A great deal of Governor Davis’ time when he first entered office was spent on home front efforts during the First World War. His policy of streamlining government operations fit well with the cutbacks necessary to the war effort. Davis led the effort to raise funds by attending war bond rallies and purchasing bonds himself. He visited soldiers at Newport News and Camp Lee, and wrote letters of condolence to families who had lost fathers, husbands, brothers, and sons in the war.
On November 11, 1918, Governor Davis was awakened late at night with news of the armistice, and by 4:00 am, the city of Richmond was lighted and full of activity. In 1919, he returned to Leesburg for a ceremony at the courthouse to honor and award medals to each veteran from Loudoun County.
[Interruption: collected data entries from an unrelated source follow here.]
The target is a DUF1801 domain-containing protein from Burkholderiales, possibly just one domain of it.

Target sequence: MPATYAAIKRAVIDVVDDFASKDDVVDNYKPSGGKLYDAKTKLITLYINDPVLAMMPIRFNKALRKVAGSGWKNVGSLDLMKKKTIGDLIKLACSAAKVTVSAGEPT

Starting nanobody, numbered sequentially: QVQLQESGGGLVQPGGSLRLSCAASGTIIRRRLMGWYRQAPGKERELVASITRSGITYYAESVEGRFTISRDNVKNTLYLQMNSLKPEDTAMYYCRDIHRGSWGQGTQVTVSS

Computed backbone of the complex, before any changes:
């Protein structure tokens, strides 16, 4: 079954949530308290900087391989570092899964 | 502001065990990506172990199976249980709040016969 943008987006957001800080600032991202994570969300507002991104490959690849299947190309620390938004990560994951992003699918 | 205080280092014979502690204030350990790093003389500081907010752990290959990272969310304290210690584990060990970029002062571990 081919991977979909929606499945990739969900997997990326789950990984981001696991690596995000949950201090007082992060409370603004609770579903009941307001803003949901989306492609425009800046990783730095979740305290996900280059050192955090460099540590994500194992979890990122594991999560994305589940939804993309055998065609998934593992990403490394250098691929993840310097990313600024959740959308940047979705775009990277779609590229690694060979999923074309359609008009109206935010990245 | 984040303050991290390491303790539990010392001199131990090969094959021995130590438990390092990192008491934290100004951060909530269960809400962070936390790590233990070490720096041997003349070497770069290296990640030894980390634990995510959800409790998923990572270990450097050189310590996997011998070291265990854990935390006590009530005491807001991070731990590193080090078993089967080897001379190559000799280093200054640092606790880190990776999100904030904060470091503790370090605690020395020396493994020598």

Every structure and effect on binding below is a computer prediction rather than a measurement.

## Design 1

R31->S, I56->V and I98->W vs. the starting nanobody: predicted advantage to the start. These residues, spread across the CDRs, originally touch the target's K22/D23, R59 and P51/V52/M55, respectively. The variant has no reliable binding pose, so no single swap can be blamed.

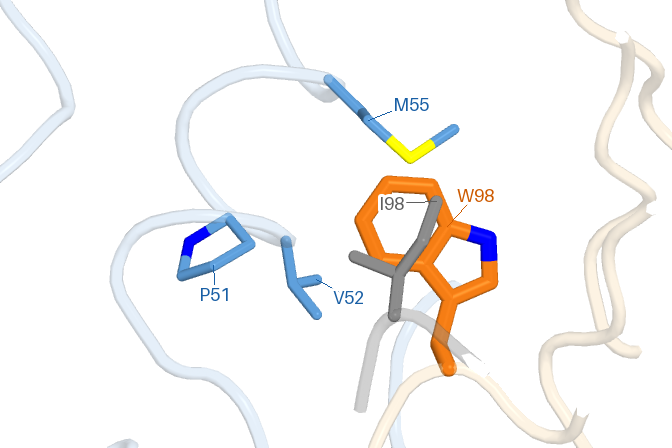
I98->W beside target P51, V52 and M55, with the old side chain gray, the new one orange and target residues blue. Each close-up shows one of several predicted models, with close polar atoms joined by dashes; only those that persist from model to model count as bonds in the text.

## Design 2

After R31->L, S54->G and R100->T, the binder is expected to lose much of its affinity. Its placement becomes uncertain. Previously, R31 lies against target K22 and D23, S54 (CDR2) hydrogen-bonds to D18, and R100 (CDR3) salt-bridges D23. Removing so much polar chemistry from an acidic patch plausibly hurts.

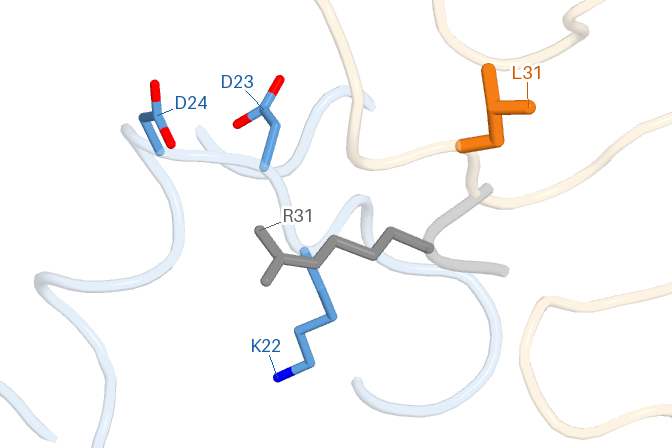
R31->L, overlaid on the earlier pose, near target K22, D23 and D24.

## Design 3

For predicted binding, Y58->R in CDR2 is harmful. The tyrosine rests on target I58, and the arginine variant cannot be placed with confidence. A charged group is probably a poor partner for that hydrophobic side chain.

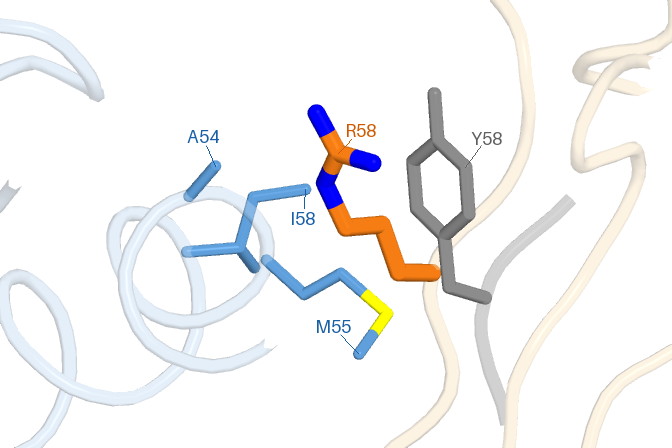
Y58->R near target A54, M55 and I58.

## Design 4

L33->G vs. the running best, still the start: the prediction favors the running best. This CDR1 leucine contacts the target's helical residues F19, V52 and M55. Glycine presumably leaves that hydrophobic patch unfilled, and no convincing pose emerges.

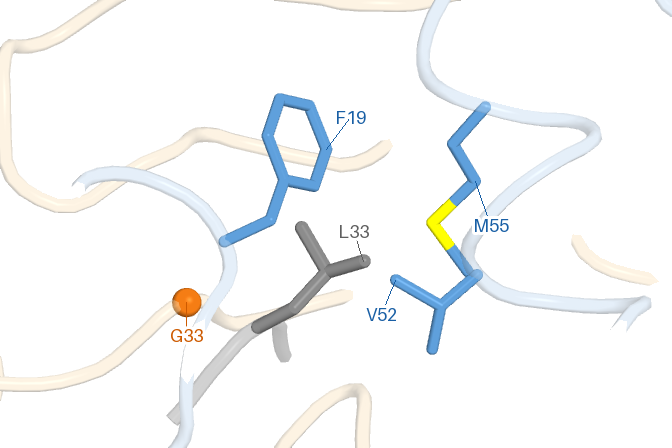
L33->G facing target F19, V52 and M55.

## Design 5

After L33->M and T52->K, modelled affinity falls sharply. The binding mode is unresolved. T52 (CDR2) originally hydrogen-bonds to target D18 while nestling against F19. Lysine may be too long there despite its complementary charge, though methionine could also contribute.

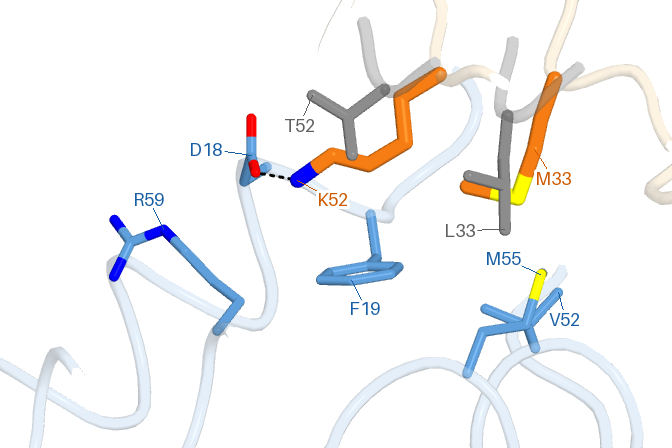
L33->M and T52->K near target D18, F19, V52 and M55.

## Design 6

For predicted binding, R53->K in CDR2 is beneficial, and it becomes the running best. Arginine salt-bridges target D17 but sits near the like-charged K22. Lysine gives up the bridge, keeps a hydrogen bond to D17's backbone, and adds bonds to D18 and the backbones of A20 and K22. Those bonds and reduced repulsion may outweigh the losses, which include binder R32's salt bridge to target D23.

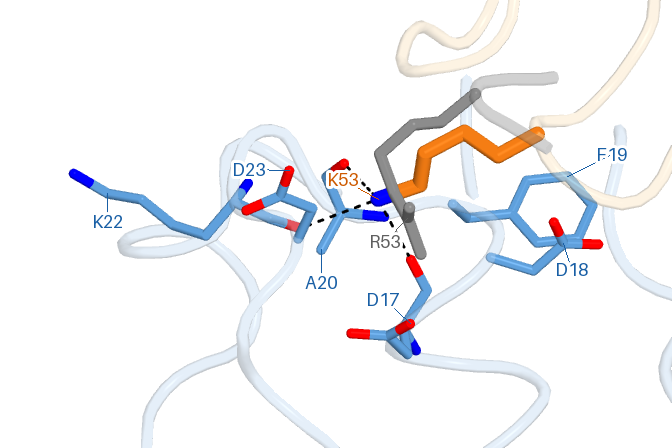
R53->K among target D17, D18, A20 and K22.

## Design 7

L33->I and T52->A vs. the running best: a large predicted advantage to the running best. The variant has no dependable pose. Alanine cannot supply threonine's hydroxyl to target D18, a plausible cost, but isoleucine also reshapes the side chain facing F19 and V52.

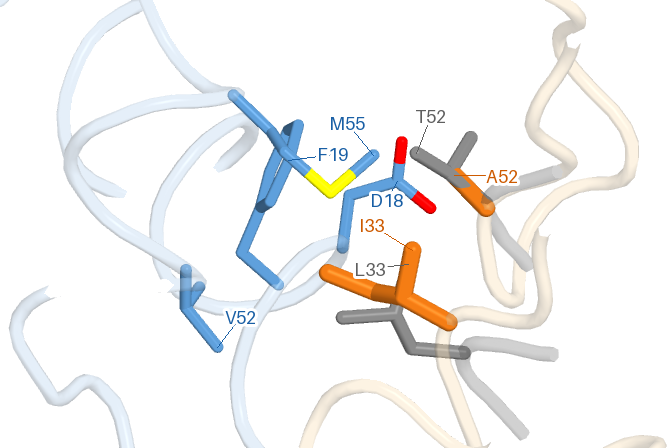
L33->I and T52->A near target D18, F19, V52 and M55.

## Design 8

After his 4-year term as governor, Davis ran for the U.S. Senate in 1922. This second challenge to the Virginia Democratic Machine was unsuccessful, however, and Davis retired to Morven Park to pour his energies into agriculture and community organizations once more.
He continued testing new methods for growing crops as well as raising purebred livestock. In the early 1930s, he began raising turkeys, eventually having as many as 20,000 in his flock. The turkeys won top prizes in competitions where they were shown. Within ten years, Morven Park had become the largest supplier of turkeys in the United States. Westmoreland Davis died in 1942, and is buried at Morven Park.